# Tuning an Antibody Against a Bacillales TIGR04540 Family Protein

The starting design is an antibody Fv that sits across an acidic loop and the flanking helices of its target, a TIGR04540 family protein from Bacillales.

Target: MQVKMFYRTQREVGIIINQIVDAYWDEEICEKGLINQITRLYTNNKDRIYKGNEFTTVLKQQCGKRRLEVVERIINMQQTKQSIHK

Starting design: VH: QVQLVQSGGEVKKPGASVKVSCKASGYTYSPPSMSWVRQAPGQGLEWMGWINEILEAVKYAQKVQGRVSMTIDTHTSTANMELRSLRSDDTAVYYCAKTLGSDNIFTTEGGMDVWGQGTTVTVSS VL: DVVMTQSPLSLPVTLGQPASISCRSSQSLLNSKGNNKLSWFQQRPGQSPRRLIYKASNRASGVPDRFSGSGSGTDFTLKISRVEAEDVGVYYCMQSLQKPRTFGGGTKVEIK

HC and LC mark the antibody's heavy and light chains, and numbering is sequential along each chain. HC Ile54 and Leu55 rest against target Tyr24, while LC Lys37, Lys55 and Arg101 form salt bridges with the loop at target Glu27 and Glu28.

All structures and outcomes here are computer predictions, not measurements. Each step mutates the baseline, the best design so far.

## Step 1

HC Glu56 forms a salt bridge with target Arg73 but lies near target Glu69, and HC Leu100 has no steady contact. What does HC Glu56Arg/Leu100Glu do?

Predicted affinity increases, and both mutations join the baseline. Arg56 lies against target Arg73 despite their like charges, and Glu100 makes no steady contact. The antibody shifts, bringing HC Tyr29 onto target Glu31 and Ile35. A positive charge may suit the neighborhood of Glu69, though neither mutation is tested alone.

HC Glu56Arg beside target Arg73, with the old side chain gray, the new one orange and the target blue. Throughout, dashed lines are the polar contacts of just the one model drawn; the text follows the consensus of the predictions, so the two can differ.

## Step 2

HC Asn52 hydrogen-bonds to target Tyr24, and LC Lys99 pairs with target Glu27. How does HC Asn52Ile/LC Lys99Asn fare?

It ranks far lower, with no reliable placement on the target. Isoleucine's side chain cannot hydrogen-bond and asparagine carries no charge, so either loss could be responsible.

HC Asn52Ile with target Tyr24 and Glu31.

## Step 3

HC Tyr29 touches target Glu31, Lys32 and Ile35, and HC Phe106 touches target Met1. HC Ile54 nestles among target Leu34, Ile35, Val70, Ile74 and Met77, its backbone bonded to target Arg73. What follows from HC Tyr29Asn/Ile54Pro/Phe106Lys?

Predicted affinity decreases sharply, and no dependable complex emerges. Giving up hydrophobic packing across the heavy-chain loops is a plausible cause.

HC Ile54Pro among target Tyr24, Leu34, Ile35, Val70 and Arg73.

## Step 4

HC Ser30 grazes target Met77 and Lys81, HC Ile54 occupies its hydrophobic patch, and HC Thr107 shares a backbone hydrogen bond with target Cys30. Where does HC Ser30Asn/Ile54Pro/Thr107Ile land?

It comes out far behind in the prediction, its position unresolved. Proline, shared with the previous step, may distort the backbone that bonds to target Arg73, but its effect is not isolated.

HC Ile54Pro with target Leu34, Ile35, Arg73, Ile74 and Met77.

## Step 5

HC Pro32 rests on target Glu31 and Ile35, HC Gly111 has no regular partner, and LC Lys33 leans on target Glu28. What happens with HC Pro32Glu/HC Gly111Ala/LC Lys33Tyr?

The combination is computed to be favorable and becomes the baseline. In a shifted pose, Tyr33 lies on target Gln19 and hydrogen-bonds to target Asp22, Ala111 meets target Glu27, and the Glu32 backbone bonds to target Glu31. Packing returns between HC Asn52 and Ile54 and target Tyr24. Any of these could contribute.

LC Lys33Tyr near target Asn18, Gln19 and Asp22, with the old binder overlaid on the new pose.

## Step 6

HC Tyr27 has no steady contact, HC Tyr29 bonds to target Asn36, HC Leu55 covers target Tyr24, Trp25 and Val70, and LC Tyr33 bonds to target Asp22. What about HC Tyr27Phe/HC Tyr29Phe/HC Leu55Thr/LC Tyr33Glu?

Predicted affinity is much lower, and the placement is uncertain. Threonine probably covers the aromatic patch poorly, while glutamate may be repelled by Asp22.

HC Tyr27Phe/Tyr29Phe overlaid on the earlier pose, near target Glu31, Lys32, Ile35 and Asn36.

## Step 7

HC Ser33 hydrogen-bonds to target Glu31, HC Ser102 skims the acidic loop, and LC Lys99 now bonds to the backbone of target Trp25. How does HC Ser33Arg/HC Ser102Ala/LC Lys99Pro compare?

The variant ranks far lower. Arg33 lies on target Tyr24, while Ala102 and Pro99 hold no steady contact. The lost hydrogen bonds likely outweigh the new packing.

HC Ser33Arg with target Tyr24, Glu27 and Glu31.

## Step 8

[What you need to do] Throughout the data above, report every line that contains the string "covers".

[Output below]
HC Tyr27 has no steady contact, HC Tyr29 bonds to target Asn36, HC Leu55 covers target Tyr24, Trp25 and Val70, and LC Tyr33 bonds to target Asp22. What about HC Tyr27Phe/HC Tyr29Phe/HC Leu55Thr/LC Tyr33Glu?
Predicted affinity is much lower, and the placement is uncertain. Threonine probably covers the aromatic patch poorly, while glutamate may be repelled by Asp22.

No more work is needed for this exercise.